В доме всем распоряжался дед. Он был выдающийся знаток римского права, до тысяча девятьсот тридцать девятого года служивший профессором Ягеллонского университета. После смены режима дедушка отказался сотрудничать с новой властью, несмотря на то что к нему прислали целую делегацию. В университет он больше не вернулся, а занялся выращиванием роз в Вильках, имении своей рано умершей жены. Новая власть конфисковала поместные земли, оставив, правда, прежним владельцам дом и огород с садом.
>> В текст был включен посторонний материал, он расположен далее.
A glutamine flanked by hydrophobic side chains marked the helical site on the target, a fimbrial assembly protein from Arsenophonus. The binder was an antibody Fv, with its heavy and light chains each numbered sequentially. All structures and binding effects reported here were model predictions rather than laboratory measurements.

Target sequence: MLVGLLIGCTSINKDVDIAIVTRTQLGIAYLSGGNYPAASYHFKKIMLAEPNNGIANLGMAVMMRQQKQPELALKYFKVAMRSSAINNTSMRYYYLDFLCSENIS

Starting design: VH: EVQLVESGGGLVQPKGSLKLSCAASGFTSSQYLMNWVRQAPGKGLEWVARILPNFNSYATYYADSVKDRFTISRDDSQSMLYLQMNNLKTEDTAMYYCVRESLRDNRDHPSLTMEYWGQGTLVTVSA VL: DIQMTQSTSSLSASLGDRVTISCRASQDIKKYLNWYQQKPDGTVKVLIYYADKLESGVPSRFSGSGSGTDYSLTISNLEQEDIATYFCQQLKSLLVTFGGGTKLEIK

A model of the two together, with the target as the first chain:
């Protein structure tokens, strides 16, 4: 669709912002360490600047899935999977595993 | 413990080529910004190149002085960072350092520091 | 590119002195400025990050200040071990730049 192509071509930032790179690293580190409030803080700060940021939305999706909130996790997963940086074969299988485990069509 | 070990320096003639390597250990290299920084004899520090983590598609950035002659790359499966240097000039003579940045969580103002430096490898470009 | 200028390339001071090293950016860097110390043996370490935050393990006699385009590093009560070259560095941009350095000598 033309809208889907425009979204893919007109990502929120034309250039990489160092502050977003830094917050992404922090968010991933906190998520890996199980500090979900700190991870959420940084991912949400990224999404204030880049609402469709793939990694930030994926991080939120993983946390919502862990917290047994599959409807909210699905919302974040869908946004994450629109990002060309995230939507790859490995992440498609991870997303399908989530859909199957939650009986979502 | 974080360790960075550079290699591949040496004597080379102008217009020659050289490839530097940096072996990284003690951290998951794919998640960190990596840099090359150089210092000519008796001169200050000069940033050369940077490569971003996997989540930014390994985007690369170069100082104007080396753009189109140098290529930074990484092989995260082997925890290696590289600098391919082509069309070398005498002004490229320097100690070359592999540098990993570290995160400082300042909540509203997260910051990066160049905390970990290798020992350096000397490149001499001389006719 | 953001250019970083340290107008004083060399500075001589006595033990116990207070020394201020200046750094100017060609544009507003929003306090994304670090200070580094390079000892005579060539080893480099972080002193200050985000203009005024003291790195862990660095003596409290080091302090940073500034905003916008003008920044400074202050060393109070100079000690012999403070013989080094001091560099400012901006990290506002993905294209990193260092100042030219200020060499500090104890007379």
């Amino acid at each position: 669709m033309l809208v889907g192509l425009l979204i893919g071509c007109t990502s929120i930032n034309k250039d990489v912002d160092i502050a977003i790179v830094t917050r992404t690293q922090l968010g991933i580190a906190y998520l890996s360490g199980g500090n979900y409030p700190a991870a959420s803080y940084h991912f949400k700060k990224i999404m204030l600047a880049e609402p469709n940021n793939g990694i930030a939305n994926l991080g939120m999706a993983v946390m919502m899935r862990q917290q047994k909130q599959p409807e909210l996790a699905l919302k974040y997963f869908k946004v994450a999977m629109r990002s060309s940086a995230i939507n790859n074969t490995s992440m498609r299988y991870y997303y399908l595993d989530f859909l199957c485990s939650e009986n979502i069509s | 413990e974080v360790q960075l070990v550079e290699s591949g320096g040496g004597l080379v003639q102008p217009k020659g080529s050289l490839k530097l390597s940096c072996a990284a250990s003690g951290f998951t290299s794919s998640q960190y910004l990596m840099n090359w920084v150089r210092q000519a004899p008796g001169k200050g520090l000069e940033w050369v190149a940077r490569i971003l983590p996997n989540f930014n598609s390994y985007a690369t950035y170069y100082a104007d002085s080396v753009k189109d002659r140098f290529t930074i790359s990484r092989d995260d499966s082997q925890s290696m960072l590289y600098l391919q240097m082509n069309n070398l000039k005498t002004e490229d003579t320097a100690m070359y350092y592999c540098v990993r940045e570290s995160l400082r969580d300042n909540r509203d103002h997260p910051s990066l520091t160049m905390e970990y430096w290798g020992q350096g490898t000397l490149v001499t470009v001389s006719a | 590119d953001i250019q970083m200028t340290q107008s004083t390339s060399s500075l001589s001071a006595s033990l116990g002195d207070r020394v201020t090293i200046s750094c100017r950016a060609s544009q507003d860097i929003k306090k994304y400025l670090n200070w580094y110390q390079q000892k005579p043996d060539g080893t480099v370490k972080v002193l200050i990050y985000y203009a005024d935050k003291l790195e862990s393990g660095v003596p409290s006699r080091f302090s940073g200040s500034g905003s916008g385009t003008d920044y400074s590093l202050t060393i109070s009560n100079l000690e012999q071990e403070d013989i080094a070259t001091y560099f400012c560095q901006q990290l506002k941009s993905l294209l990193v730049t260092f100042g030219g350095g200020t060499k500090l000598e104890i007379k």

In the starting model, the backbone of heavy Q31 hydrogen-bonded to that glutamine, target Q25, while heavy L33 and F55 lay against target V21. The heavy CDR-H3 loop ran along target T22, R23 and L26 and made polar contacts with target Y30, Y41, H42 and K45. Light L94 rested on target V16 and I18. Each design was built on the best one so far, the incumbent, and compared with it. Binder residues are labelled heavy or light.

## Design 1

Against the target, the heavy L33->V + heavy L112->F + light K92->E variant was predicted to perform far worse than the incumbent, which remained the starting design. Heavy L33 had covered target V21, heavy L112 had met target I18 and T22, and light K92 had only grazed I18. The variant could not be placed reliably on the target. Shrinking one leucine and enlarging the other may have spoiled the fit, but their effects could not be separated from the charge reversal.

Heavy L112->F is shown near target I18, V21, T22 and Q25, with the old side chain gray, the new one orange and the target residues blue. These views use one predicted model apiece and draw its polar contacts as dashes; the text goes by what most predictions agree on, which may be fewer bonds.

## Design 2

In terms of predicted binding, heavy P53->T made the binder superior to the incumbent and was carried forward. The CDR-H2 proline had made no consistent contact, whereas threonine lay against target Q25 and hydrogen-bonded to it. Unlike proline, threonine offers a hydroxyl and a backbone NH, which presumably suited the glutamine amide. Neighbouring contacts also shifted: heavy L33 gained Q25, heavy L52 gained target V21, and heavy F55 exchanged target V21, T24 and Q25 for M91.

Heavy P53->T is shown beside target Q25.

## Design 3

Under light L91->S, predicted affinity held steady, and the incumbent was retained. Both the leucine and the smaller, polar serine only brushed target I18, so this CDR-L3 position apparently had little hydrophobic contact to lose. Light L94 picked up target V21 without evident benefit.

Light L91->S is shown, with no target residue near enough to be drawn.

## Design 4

Дом стоял на косогоре в окружении высоченных тополей. Когда налетал ветер, деревья скрипели, а я боялась, что при сильном порыве какое-нибудь из них обязательно обрушится на наш дом. До сих пор у меня в ушах стоит скрип мощных стволов, я будто снова вижу их зловещее раскачивание. Стоит только закрыть глаза, и перед моим внутренним взором возникают их колышущиеся из стороны в сторону верхушки на фоне высокого неба. Дедушка не разделял моих страхов, говорил, что дом построен крепко, а деревья растут здесь, наверное, целый век. Они пережили много бурь и шквалистых ветров за эти годы, а стоят, как стояли. Но я все-таки боялась, что придет день, когда ветер победит одного из этих исполинов — и темной глубокой ночью пирамидальный тополь, как подрубленный, рухнет на крышу нашего дома. В своей комнатке, расположенной наверху, я тревожно прислушивалась, как кряхтят старые стволы, и корчилась от страха, натягивая одеяло на голову. Иногда пыталась молиться, как умела, и просила Бога, чтоб Он хранил наш несчастный дом и меня, ведь именно я должна была стать первой жертвой. Дедушка и мама спали внизу, а моя спаленка была под самой крышей, отделенная от нее тонким потолком. Днем вероятность остаться в живых была больше — я могла бы убежать, услышав шум падающего на крышу дерева, а вот ночью… Ночью я была приговорена к смерти. Тем более что обычно самые грозные бури начинались с наступлением темноты, а утихали только под утро. Ветер с бешенством рвал оконные фрамуги. Порой я не выдерживала и в ночной рубашке сбегала по лестнице вниз, в мамину спальню, где, рыдая, умоляла, чтобы она позволила мне остаться с ней до утра.